What the task requires –
When the line with "acid at each" appears below, start repeating lines exactly, and keep going through the line with "In round 1, the"; add nothing outside that span.
•••
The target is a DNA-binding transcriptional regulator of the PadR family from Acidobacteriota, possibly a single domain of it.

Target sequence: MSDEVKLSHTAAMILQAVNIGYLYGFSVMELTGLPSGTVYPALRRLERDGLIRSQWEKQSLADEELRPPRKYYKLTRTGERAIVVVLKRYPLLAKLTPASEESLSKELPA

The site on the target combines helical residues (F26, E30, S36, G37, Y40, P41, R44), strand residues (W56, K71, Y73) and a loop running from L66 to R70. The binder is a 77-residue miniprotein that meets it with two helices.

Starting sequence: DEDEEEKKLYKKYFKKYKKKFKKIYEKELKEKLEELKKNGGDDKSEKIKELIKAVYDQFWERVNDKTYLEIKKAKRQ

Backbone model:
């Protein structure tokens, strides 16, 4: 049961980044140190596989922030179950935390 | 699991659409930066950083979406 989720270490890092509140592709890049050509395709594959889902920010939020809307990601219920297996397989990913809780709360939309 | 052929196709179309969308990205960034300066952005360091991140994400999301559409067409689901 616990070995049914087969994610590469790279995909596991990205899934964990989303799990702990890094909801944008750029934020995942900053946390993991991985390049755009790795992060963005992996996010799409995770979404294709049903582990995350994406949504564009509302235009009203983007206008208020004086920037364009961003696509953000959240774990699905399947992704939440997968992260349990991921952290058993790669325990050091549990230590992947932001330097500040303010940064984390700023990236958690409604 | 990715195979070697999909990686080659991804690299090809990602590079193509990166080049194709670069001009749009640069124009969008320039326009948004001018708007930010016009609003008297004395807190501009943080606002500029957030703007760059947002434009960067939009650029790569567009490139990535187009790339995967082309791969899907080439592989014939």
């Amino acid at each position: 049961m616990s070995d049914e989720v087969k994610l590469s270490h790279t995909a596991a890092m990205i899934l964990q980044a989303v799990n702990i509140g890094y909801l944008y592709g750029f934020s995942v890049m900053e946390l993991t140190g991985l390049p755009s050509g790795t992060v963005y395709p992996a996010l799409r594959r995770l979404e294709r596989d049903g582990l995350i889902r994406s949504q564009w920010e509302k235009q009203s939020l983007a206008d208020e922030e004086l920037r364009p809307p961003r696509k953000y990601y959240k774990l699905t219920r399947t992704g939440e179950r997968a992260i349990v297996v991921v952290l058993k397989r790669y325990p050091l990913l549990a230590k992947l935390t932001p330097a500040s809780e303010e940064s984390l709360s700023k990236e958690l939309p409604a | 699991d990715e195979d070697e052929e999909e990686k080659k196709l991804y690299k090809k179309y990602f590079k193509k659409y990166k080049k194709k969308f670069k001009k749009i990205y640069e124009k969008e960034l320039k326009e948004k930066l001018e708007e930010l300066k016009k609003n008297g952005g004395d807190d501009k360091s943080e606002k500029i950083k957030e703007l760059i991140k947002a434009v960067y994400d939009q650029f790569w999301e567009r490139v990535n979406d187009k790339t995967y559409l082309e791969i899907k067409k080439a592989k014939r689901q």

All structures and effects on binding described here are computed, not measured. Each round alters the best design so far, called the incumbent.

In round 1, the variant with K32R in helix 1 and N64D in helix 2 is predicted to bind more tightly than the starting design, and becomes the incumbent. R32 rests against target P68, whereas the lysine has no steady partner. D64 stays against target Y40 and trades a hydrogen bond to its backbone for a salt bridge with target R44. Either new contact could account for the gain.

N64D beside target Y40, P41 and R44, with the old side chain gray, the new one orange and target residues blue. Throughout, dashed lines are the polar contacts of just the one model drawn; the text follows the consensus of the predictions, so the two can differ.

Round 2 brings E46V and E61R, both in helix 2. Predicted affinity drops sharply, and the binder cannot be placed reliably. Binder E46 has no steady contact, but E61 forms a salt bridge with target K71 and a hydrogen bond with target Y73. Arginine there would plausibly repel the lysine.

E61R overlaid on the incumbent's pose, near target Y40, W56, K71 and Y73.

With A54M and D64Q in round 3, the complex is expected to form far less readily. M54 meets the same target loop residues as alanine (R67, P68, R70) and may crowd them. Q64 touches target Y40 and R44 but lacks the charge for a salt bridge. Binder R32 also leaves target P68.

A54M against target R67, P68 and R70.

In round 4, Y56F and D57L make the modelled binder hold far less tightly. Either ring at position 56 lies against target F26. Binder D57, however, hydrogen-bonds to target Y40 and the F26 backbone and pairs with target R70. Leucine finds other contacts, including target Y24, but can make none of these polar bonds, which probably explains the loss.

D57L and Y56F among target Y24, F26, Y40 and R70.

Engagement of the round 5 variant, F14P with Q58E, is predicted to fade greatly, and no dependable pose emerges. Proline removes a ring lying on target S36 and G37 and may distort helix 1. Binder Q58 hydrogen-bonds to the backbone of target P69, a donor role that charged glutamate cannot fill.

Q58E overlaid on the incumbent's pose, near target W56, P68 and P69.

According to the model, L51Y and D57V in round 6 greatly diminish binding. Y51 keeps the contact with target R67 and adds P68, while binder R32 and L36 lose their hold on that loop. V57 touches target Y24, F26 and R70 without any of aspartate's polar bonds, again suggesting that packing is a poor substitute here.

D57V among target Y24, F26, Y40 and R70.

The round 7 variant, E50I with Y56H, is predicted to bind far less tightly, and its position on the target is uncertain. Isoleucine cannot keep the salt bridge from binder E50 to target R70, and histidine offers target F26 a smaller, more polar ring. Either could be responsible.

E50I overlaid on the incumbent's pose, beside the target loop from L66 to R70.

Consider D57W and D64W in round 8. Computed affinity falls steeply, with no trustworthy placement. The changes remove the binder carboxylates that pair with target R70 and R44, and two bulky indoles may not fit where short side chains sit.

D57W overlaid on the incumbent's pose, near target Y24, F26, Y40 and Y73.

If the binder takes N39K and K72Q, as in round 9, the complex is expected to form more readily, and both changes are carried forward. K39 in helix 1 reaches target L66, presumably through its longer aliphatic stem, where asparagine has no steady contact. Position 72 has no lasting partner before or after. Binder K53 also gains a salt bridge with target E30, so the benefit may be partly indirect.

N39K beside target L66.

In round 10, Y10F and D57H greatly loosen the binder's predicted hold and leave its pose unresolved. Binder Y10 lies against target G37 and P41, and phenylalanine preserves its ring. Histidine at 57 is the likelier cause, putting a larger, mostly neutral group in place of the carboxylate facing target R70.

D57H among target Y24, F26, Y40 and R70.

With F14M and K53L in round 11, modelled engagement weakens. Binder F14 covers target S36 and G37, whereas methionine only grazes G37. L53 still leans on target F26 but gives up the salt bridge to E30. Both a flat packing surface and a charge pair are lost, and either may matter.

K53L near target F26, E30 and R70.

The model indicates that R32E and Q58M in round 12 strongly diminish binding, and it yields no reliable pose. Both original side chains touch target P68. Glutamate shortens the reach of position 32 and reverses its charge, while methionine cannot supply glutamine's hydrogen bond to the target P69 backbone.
•••
Exercise output –
């Amino acid at each position: 049961m616990s070995d049914e989720v087969k994610l590469s270490h790279t995909a596991a890092m990205i899934l964990q980044a989303v799990n702990i509140g890094y909801l944008y592709g750029f934020s995942v890049m900053e946390l993991t140190g991985l390049p755009s050509g790795t992060v963005y395709p992996a996010l799409r594959r995770l979404e294709r596989d049903g582990l995350i889902r994406s949504q564009w920010e509302k235009q009203s939020l983007a206008d208020e922030e004086l920037r364009p809307p961003r696509k953000y990601y959240k774990l699905t219920r399947t992704g939440e179950r997968a992260i349990v297996v991921v952290l058993k397989r790669y325990p050091l990913l549990a230590k992947l935390t932001p330097a500040s809780e303010e940064s984390l709360s700023k990236e958690l939309p409604a | 699991d990715e195979d070697e052929e999909e990686k080659k196709l991804y690299k090809k179309y990602f590079k193509k659409y990166k080049k194709k969308f670069k001009k749009i990205y640069e124009k969008e960034l320039k326009e948004k930066l001018e708007e930010l300066k016009k609003n008297g952005g004395d807190d501009k360091s943080e606002k500029i950083k957030e703007l760059i991140k947002a434009v960067y994400d939009q650029f790569w999301e567009r490139v990535n979406d187009k790339t995967y559409l082309e791969i899907k067409k080439a592989k014939r689901q």

All structures and effects on binding described here are computed, not measured. Each round alters the best design so far, called the incumbent.

In round 1, the variant with K32R in helix 1 and N64D in helix 2 is predicted to bind more tightly than the starting design, and becomes the incumbent. R32 rests against target P68, whereas the lysine has no steady partner. D64 stays against target Y40 and trades a hydrogen bond to its backbone for a salt bridge with target R44. Either new contact could account for the gain.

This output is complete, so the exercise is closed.